Excerpted records ->
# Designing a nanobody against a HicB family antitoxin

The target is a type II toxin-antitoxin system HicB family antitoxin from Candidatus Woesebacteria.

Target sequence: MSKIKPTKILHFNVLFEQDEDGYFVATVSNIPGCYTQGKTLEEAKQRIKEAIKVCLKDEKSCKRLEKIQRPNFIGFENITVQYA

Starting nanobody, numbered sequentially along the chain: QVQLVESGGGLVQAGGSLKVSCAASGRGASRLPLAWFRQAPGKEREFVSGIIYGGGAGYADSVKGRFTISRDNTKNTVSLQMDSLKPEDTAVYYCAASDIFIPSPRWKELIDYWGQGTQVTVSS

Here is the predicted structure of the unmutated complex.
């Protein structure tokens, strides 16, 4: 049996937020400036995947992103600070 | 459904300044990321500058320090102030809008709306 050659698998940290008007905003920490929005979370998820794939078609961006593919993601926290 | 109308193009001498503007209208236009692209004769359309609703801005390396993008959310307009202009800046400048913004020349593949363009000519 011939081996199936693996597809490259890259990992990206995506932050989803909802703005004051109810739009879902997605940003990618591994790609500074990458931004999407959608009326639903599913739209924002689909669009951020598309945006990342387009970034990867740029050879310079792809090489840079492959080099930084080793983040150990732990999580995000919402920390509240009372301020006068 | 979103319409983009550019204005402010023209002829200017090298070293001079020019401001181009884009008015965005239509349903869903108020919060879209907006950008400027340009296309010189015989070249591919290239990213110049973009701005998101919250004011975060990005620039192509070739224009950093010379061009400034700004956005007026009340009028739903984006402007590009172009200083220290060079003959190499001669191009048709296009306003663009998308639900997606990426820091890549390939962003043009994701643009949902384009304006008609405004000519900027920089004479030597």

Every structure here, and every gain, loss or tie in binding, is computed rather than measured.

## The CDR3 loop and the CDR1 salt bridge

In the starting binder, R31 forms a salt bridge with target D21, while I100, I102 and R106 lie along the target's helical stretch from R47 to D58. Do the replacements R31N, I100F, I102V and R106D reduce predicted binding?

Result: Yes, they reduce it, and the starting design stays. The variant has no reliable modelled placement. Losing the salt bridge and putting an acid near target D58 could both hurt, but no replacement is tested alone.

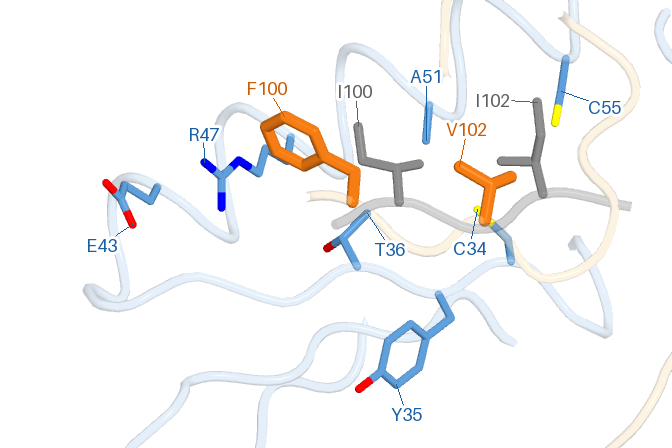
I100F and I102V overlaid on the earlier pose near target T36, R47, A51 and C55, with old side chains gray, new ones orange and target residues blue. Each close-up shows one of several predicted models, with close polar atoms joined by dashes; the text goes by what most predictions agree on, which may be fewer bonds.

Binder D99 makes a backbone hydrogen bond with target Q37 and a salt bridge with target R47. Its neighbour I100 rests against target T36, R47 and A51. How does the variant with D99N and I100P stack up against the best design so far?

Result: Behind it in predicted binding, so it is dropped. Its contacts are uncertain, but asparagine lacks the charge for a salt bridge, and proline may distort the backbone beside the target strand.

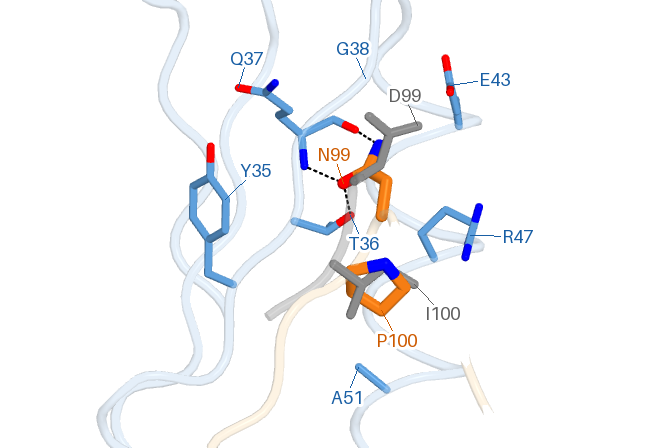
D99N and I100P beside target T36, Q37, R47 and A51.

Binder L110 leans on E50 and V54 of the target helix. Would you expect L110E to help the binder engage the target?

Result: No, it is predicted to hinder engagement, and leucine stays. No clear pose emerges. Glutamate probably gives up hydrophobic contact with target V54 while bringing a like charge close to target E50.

Instructions for the task ->
Transcribe the material as is, with images omitted.

Solution to this exercise ->
# Designing a nanobody against a HicB family antitoxin

The target is a type II toxin-antitoxin system HicB family antitoxin from Candidatus Woesebacteria.

Target sequence: MSKIKPTKILHFNVLFEQDEDGYFVATVSNIPGCYTQGKTLEEAKQRIKEAIKVCLKDEKSCKRLEKIQRPNFIGFENITVQYA

Starting nanobody, numbered sequentially along the chain: QVQLVESGGGLVQAGGSLKVSCAASGRGASRLPLAWFRQAPGKEREFVSGIIYGGGAGYADSVKGRFTISRDNTKNTVSLQMDSLKPEDTAVYYCAASDIFIPSPRWKELIDYWGQGTQVTVSS

Here is the predicted structure of the unmutated complex.
């Protein structure tokens, strides 16, 4: 049996937020400036995947992103600070 | 459904300044990321500058320090102030809008709306 050659698998940290008007905003920490929005979370998820794939078609961006593919993601926290 | 109308193009001498503007209208236009692209004769359309609703801005390396993008959310307009202009800046400048913004020349593949363009000519 011939081996199936693996597809490259890259990992990206995506932050989803909802703005004051109810739009879902997605940003990618591994790609500074990458931004999407959608009326639903599913739209924002689909669009951020598309945006990342387009970034990867740029050879310079792809090489840079492959080099930084080793983040150990732990999580995000919402920390509240009372301020006068 | 979103319409983009550019204005402010023209002829200017090298070293001079020019401001181009884009008015965005239509349903869903108020919060879209907006950008400027340009296309010189015989070249591919290239990213110049973009701005998101919250004011975060990005620039192509070739224009950093010379061009400034700004956005007026009340009028739903984006402007590009172009200083220290060079003959190499001669191009048709296009306003663009998308639900997606990426820091890549390939962003043009994701643009949902384009304006008609405004000519900027920089004479030597």

Every structure here, and every gain, loss or tie in binding, is computed rather than measured.

## The CDR3 loop and the CDR1 salt bridge

In the starting binder, R31 forms a salt bridge with target D21, while I100, I102 and R106 lie along the target's helical stretch from R47 to D58. Do the replacements R31N, I100F, I102V and R106D reduce predicted binding?

Result: Yes, they reduce it, and the starting design stays. The variant has no reliable modelled placement. Losing the salt bridge and putting an acid near target D58 could both hurt, but no replacement is tested alone.

I100F and I102V overlaid on the earlier pose near target T36, R47, A51 and C55, with old side chains gray, new ones orange and target residues blue. Each close-up shows one of several predicted models, with close polar atoms joined by dashes; the text goes by what most predictions agree on, which may be fewer bonds.

Binder D99 makes a backbone hydrogen bond with target Q37 and a salt bridge with target R47. Its neighbour I100 rests against target T36, R47 and A51. How does the variant with D99N and I100P stack up against the best design so far?

Result: Behind it in predicted binding, so it is dropped. Its contacts are uncertain, but asparagine lacks the charge for a salt bridge, and proline may distort the backbone beside the target strand.

D99N and I100P beside target T36, Q37, R47 and A51.

Binder L110 leans on E50 and V54 of the target helix. Would you expect L110E to help the binder engage the target?

Result: No, it is predicted to hinder engagement, and leucine stays. No clear pose emerges. Glutamate probably gives up hydrophobic contact with target V54 while bringing a like charge close to target E50.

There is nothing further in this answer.